The U.S. has witnessed a historic decline in poverty despite the 2007-2009 recession and Covid-19 induced economic turmoil.

The United States reported a significant decline in poverty in recent years across the immigrant population with a particularly sharp drop in child poverty, a Migration Policy Institute (MPI) report revealed. Poverty declined among both naturalized and non-citizen immigrant populations, and across all major racial and ethnic categories, the report further elaborated.

MPI said that despite a surge in the immigrant population during the 2009-2019 decade, poverty amongst the community declined from 9.6 million in 2009 to slightly less than 8 million a decade later in 2019.  The report found that the drop was 25 per cent to 18 per cent in the said period. Drop in poverty continued between 2019 to 2021 period and it went down from 18 per cent to 13 per cent. The significant decline in immigrants’ poverty rate was attributed to the introduction of large-scale government aid packages during the pandemic, in the report

According to the policy institute the decrease in poverty rate trend continued between 2019 and 2021, notwithstanding the economic turmoil generated by the pandemic, as the government at all levels introduced aid programs to blunt the financial harms.

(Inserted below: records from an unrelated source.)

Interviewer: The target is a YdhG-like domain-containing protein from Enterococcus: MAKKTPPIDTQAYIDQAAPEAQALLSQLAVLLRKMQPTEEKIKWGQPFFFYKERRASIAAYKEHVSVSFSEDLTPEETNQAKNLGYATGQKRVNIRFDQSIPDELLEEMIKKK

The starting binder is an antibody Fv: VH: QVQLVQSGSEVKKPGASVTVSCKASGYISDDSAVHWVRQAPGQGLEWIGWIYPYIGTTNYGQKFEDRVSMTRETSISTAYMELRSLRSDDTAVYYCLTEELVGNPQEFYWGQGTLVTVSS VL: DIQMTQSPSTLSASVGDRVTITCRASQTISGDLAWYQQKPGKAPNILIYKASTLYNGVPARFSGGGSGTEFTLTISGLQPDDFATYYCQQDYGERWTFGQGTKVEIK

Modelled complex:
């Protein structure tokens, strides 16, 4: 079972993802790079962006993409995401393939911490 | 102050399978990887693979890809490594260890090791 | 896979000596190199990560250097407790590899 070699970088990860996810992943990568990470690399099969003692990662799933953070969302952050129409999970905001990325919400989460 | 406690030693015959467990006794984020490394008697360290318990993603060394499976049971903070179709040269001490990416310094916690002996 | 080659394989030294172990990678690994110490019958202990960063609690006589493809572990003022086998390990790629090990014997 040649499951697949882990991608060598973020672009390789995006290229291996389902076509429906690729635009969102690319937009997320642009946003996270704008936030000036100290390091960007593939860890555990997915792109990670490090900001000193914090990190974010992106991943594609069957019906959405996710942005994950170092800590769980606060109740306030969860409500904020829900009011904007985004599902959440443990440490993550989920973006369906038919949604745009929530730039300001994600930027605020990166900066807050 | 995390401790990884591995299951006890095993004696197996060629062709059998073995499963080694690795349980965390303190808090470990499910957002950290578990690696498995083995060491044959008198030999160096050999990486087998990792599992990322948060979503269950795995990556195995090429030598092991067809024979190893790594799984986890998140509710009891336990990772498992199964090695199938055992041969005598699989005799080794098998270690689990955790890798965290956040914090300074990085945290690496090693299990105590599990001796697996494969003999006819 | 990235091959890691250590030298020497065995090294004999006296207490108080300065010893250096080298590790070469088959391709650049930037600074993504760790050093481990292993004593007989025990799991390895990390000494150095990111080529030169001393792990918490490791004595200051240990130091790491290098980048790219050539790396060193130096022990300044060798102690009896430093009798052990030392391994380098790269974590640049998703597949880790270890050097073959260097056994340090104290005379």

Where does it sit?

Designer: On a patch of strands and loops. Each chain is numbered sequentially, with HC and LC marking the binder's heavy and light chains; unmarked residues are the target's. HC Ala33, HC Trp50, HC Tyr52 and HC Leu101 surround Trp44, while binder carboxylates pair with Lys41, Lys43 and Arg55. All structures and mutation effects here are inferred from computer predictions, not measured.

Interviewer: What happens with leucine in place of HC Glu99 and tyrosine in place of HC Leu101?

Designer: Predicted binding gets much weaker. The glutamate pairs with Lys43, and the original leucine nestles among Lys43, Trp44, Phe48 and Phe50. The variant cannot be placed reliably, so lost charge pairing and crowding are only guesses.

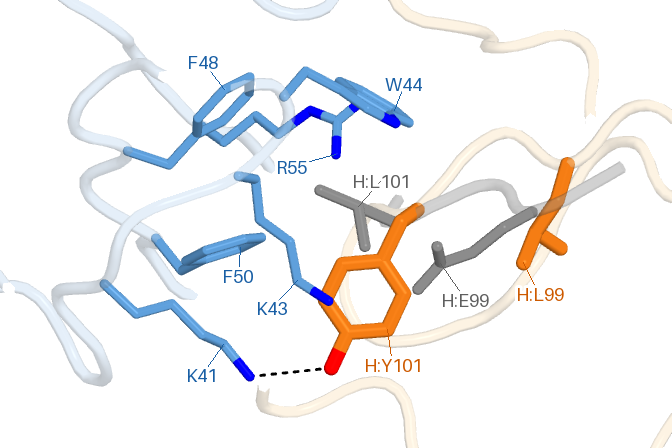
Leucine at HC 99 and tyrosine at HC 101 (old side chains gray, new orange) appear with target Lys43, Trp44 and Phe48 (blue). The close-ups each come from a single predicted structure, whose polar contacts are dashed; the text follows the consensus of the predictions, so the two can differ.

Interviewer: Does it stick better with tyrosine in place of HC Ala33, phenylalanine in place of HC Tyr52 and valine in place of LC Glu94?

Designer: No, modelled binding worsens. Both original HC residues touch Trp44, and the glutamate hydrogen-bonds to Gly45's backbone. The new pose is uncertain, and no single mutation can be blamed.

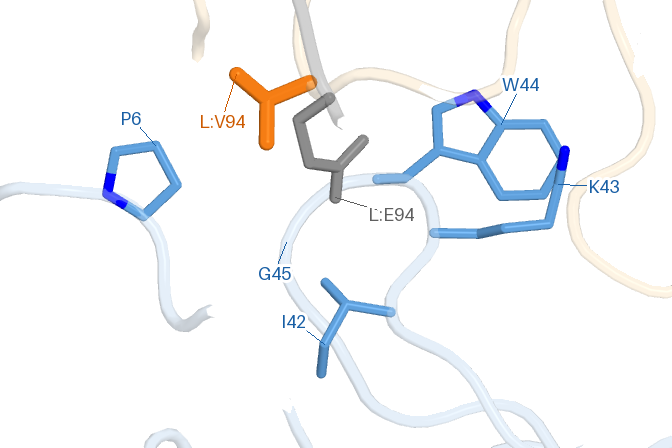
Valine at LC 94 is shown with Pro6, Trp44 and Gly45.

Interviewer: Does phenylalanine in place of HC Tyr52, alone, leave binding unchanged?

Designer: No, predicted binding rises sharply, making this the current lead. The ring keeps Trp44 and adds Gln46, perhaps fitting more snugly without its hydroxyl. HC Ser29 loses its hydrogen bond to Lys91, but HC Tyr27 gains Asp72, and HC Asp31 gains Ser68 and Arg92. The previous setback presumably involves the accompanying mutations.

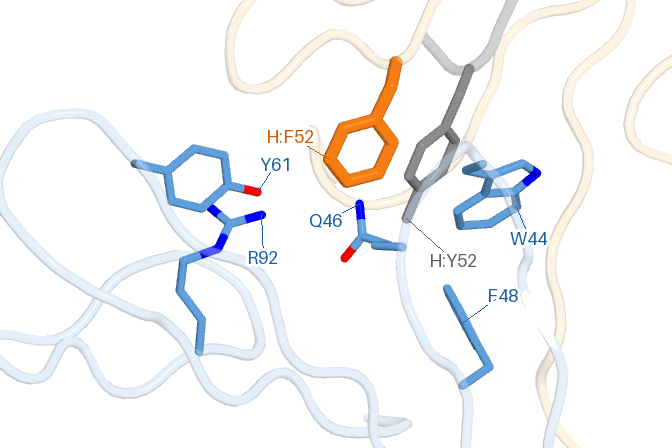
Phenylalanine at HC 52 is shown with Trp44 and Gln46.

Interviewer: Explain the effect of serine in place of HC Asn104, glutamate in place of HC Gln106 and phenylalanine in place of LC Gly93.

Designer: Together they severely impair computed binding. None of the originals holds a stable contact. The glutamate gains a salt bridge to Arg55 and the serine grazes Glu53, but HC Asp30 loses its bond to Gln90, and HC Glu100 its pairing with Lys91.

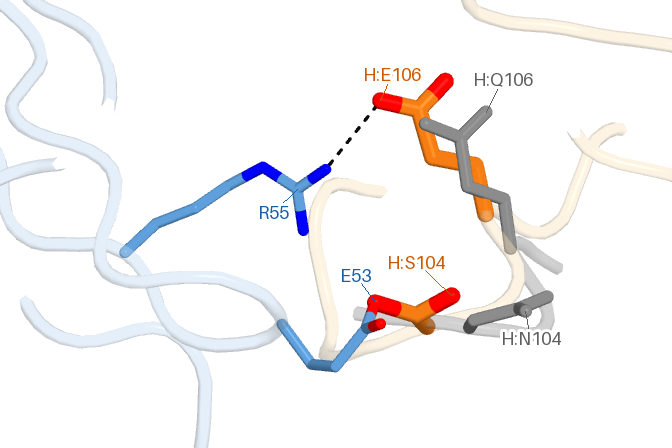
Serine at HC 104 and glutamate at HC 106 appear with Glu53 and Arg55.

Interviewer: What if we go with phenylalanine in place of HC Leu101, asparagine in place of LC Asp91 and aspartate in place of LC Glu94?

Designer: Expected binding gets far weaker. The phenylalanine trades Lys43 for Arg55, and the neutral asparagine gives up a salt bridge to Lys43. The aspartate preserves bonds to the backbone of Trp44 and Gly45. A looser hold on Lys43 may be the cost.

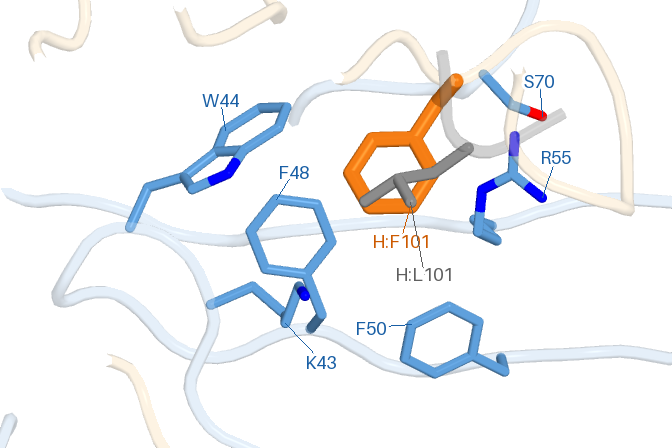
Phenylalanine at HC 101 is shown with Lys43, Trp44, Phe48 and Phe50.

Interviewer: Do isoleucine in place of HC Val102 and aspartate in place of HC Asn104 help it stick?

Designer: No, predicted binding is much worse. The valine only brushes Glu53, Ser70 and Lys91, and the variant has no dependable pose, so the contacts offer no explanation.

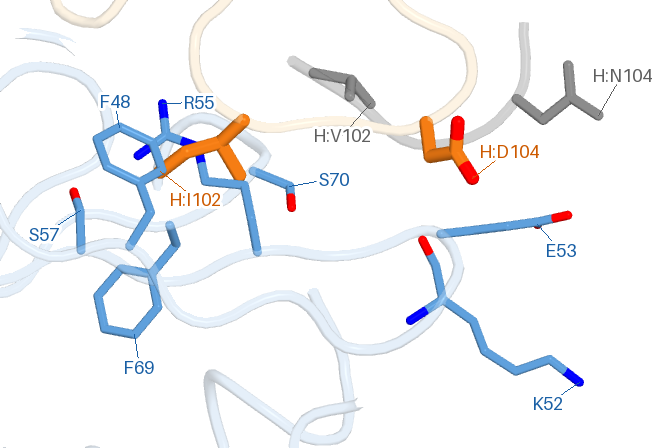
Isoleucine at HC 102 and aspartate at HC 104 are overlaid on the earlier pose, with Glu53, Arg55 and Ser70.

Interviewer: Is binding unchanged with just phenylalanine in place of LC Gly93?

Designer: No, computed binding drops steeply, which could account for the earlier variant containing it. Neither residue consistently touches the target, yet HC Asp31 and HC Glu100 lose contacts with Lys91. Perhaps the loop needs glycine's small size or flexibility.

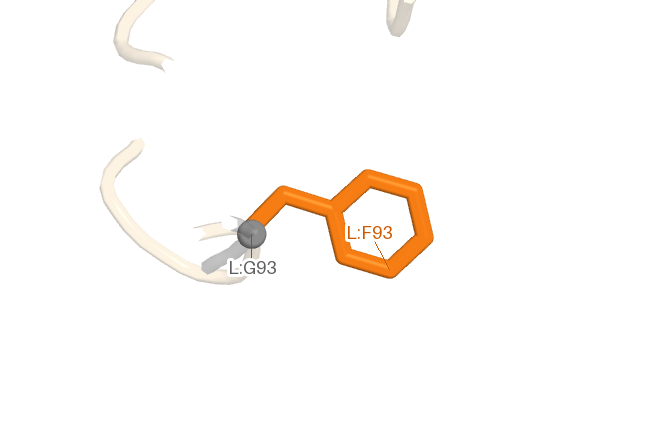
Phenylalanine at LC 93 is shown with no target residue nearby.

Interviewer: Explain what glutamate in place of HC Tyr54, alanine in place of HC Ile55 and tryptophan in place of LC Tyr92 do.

The report highlighted that during the past decade, the proportion of immigrant adults without a high school education decreased and the share with a college degree surged. Significantly, the share of immigrant women in the workforce also grew while the size of immigrant families declined. The report reasoned, “the changing legal status composition of the immigrant population also likely contributed to poverty declines as shares of naturalized citizens and green-card holders rose while the unauthorized share of the foreign-born population fell from 28 percent to 23 percent between 2010 and 2019.”

“In short, the broad, somewhat surprising declines in poverty across the nation’s immigrant population likely result not only from the stronger social welfare policies and spending in recent years but also from the immigrant population’s changing characteristics and positive immigrant integration trends,” MPI researchers Jeanne Batalova and Michael Fix observed.

In 2021, 3.5 million children under age 18 lived in poverty as compared to 12.1 million in 2009. About 2 million of the 3.5 million children in poverty were U.S.-born children with only U.S.-born parents, down from 7.5 million in 2009; over the same period, the number of children of immigrants in poverty fell from 4.6 million to 1.5 million, researchers calculated.

MPI mapped the poverty decline rate among the racial and ethnic groups and noted some developments were poised to reverse some of the poverty declines, including the termination of pandemic-linked assistance, coming at a time of rising inflation. Part of the story will also turn on how well post-pandemic arrivals are integrated into U.S. society, according to a release on the report.